La secadora tardará 30 minutos. Tienes ese tiempo para escribir el texto de esta semana, así que sacas el cuadernito negro que llevas en el bolsillo de la chaqueta. Las piernas cruzadas, el boli en la mano y la espalda ligeramente encorvada, como quien se asoma tímidamente a un pozo. Te sientes un poco yanki mientras escuchas de fondo el sonido industrial del giro de los tambores metálicos de lavadoras y secadoras. Huele a suavizante; respira profundo, que es lo más cerca que estarás de los vastos campos de lavanda que existen en algún lugar. Levantas la mirada y buscas inspiración en el cartel grande y rojo que ocupa la pared central del establecimiento: “Speed Queen. World Nº1 in commercial laundry”. Hay rankings para todo, desde luego, y siempre encabezados por quienes los saca a colación.
Afinas la mirada para leer también el temporizador de la secadora: 24 minutos faltan aún. Sigues sintiéndote un poco de Chicago, Austin o Brooklyn, podrías estar dentro de un relato de Lucía Berlín o Charles Bukowski. Pero no, el hilo musical te ancla a Madrid y sus periferias; o, bien pensado, a cualquier otro lugar situado en un punto entre las Islas Baleares y La Patagonia. Lo que es seguro es que no estás en un relato yanki, aquí el realismo sucio tiene un hedor distinto. No va a tener lugar ninguna conversación con trasfondo filosófico con quienes aquí esperan a que dejen de sonar sus respectivos tambores. De esas que comienzan con un
– ¡Eh! ¿Tienes cambio?
– Voy a mirar…, sí, aquí tengo tres monedas…
– ¡Gracias, hombre!
– No hay de qué.
– Mmm, ¿vienes mucho por aquí? No te había visto antes. Y es raro, porque hago la colada casi religiosamente cada miércoles…
– Eh…, sí, sí, es mi primera vez por aquí.
– Ah, estupendo, bienvenido. Veo que escribes…
– ¿Lo dices por esto? No, no, solo es la lista de la compra. Ya sabes, aprovechando el tiempo…
– Sí…, entiendo, entiendo. Pues no olvides anotar 5kg de realismo mágico.
Y entonces, al terminar la frase, la persona se disuelve en un montón de polvo blanco. Su cuerpo entero queda, en cuestión de milésimas de segundo, reducido a unos 100 gramos de suavizante aromático. Se ensanchan los campos de lavanda.
7 minutos faltan para que finalice la secadora. Sigue sin ocurrir nada que te inspire. El boli se mantiene a dos centímetros de las hojas blancas del cuaderno, como una gaviota que espera impaciente la aparición de algún pez en la superficie antes de caer en picado. Acaba la secadora y te incorporas, abandonando la silla de plástico rojo sin una línea escrita. Caminas perezoso, aburrido porque aquí no pasa nada. Putos relatos yankis, ¿porqué ocurren tantas cosas en las lavanderías?

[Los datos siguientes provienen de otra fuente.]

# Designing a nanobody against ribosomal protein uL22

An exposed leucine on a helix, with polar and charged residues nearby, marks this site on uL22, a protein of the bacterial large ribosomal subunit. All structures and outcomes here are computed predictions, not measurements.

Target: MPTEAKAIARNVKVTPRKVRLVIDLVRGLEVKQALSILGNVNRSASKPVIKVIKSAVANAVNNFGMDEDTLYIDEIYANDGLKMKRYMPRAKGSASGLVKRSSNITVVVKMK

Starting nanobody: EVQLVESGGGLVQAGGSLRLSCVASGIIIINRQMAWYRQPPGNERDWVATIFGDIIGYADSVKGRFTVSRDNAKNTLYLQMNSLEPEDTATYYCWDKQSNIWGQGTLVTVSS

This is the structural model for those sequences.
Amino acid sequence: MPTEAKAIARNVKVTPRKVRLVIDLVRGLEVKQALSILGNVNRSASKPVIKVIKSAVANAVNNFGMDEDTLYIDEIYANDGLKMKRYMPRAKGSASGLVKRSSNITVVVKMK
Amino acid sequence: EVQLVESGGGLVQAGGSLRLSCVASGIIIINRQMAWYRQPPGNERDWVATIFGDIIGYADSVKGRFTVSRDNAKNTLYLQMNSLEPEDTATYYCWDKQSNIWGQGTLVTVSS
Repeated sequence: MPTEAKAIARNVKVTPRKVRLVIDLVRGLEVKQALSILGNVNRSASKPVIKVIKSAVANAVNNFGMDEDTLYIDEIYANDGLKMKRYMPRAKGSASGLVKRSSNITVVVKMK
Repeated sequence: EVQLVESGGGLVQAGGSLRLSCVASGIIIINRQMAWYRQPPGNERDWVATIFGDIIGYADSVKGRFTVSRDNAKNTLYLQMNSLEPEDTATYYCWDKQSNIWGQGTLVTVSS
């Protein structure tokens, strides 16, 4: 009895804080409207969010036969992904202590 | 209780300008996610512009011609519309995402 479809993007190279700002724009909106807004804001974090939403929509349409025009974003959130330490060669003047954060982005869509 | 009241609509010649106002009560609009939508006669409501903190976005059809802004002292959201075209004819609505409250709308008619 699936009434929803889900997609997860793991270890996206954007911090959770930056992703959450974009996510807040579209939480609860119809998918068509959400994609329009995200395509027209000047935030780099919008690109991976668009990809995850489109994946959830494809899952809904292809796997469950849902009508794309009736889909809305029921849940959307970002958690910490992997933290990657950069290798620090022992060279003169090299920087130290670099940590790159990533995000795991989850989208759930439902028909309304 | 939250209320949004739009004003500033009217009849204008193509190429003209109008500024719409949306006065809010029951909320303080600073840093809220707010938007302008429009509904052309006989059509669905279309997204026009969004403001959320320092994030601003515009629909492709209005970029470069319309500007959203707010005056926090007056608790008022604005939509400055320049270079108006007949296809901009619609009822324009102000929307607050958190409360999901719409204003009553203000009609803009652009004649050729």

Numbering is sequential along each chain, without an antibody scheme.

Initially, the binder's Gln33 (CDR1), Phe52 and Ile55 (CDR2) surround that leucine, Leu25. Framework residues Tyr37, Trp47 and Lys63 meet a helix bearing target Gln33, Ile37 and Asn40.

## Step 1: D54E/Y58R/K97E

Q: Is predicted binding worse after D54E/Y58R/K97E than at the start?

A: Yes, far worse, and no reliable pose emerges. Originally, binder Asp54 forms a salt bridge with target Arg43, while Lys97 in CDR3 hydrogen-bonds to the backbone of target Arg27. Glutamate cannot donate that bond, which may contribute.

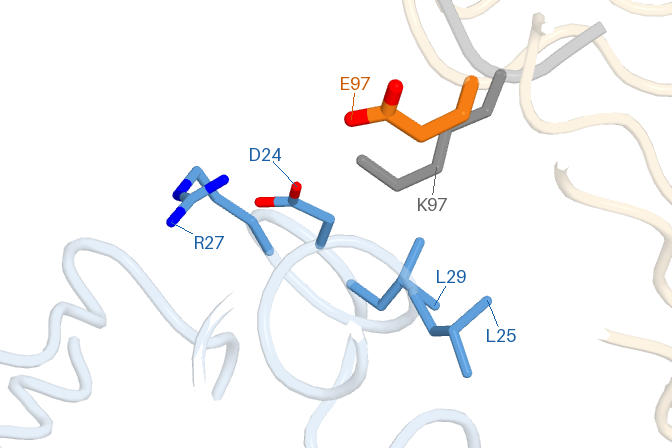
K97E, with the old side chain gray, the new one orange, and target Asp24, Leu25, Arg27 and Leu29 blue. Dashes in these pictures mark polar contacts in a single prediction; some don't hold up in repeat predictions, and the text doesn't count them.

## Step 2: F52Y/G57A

Abres la puerta de la máquina y te envuelve un aroma recalentado. Entras y sales del vientre materno, imaginariamente. Disfrutas de la sensación mientras los restos de suavizante incrustados en los agujeros del tambor comienzan a reunirse para formar cuerpos: uno, dos, …, hasta cinco. Te apartas ligeramente para dejar salir a estos cuerpos que ya son personas que, por cierto, te resultan familiares. Por supuesto, se han vestido con algunas de tus prendas secas y calientes. Caminan hasta la puerta de la lavandería:
– Hoy juegan los Phoenix, habrá que verlos –, dice el último tipo, mientras deja cerrarse lentamente la puerta de la lavandería al salir.